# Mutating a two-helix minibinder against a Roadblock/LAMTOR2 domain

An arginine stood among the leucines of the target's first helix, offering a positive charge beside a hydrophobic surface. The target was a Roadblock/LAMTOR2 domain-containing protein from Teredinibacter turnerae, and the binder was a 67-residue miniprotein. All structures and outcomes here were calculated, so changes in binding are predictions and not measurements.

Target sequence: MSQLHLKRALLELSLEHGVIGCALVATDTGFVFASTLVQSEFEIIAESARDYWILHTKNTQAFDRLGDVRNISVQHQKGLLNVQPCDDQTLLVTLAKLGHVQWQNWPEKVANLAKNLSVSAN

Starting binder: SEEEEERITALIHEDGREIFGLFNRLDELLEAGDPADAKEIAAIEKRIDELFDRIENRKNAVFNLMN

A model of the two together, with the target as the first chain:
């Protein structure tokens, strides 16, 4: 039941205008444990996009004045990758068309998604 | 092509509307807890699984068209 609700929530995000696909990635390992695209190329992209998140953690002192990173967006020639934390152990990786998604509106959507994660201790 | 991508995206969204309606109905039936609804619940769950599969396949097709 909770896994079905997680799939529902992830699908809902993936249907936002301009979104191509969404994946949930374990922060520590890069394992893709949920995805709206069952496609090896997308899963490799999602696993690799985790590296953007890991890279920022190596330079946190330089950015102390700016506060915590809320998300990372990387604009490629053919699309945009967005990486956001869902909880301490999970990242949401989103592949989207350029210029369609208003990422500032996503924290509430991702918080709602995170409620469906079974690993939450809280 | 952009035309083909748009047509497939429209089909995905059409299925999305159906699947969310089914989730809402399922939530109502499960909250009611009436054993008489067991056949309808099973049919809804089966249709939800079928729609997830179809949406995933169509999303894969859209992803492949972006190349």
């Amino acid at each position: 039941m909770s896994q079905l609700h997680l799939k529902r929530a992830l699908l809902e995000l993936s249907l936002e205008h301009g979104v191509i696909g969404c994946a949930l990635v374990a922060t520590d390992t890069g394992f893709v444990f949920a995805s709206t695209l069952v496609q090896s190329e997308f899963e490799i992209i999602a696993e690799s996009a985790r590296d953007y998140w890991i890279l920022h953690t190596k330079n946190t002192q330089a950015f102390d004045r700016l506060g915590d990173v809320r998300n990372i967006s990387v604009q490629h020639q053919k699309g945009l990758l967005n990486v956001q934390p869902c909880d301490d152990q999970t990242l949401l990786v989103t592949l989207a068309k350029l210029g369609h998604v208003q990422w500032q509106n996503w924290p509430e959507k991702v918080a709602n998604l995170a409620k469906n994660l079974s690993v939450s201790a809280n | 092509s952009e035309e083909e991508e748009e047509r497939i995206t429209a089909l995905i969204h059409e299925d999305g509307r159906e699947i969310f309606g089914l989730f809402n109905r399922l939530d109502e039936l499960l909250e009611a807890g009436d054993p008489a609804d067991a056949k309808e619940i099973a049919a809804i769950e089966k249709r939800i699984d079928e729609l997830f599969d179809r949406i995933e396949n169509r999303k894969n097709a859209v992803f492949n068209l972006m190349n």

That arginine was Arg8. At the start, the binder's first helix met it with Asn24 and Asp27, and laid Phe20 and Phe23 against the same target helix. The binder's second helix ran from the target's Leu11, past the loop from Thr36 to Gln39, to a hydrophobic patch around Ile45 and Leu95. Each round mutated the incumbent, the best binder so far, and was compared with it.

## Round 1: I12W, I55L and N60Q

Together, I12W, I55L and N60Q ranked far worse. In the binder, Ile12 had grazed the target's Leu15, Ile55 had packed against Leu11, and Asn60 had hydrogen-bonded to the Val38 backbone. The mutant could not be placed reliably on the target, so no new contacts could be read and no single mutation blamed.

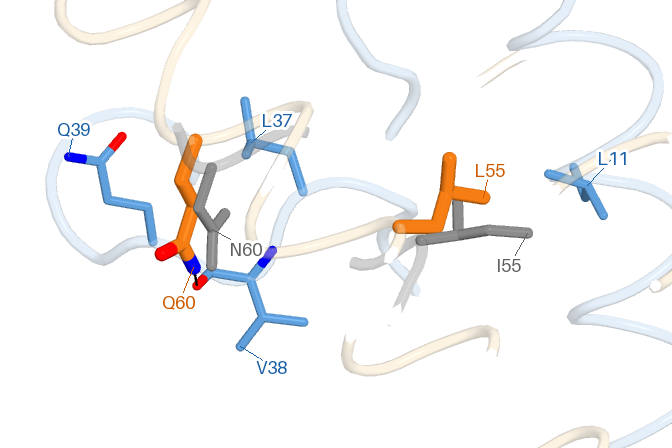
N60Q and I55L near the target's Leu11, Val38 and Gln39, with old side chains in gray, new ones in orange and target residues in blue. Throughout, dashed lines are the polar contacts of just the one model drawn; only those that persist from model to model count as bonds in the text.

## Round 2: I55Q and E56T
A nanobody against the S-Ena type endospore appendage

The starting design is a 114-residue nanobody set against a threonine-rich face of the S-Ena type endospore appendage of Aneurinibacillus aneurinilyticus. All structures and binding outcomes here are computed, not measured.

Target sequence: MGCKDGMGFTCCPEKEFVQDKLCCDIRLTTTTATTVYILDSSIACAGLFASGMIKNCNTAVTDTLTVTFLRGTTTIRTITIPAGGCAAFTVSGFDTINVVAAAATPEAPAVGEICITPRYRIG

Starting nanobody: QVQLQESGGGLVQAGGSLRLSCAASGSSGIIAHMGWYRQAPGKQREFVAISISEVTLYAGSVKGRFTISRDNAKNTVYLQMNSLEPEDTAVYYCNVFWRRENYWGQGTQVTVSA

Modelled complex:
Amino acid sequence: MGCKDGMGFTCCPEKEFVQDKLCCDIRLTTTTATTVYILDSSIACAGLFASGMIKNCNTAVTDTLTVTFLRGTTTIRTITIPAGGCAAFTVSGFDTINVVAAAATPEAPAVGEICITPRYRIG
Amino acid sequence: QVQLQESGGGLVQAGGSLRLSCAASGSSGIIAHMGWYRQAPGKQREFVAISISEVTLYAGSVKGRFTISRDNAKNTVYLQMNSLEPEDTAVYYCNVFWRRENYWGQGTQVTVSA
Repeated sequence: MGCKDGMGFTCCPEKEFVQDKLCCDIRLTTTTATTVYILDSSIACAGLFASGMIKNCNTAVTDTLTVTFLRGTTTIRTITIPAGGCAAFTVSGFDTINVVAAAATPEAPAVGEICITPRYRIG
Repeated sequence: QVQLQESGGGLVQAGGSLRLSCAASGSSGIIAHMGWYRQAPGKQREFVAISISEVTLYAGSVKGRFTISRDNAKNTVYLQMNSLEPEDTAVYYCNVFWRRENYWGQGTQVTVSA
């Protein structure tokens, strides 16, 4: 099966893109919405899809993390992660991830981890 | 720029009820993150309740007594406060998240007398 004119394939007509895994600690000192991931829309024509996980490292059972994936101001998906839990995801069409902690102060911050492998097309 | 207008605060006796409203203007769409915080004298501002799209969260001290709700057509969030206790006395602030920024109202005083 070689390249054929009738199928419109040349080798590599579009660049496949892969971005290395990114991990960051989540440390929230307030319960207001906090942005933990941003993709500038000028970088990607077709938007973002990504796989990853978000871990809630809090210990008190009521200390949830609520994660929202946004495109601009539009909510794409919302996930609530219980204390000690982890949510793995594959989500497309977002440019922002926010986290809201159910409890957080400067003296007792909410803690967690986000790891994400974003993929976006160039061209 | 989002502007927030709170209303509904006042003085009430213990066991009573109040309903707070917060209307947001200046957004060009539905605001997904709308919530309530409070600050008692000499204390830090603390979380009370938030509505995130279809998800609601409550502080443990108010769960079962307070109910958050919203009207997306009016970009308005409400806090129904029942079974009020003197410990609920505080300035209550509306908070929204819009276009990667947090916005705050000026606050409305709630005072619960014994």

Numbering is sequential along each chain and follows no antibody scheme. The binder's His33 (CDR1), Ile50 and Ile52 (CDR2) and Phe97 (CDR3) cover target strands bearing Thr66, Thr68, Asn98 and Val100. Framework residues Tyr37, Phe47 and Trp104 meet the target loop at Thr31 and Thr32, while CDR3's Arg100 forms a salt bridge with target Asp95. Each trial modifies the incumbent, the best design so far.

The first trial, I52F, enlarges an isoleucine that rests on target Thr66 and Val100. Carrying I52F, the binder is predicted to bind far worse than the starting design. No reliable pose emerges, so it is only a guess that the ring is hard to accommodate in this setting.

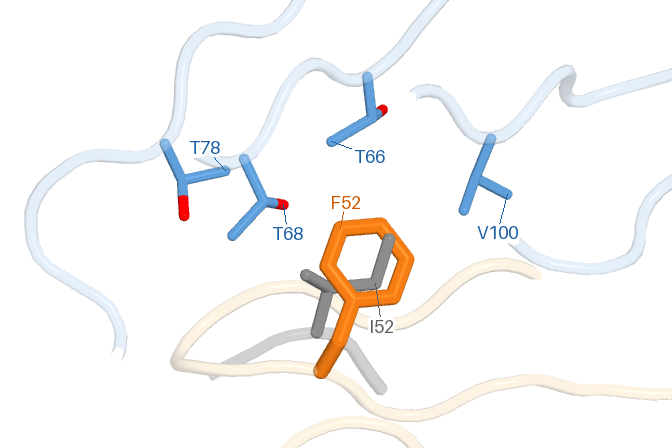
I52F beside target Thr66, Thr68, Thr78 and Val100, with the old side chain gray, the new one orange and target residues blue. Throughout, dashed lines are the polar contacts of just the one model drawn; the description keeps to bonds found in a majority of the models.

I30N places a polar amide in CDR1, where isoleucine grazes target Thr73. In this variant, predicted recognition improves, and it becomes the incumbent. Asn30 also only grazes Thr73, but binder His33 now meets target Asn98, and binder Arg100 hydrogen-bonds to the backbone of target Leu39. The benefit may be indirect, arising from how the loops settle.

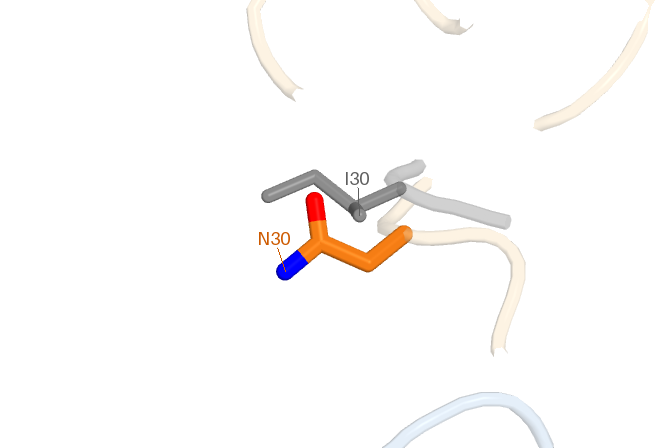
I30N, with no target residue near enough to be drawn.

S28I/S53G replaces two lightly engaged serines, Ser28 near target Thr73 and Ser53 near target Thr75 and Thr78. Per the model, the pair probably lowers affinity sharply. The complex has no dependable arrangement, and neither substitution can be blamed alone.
——
Exercise directions: Copy each line from the entries above that has the word "endospore" in it.

Result of the task:
A nanobody against the S-Ena type endospore appendage
The starting design is a 114-residue nanobody set against a threonine-rich face of the S-Ena type endospore appendage of Aneurinibacillus aneurinilyticus. All structures and binding outcomes here are computed, not measured.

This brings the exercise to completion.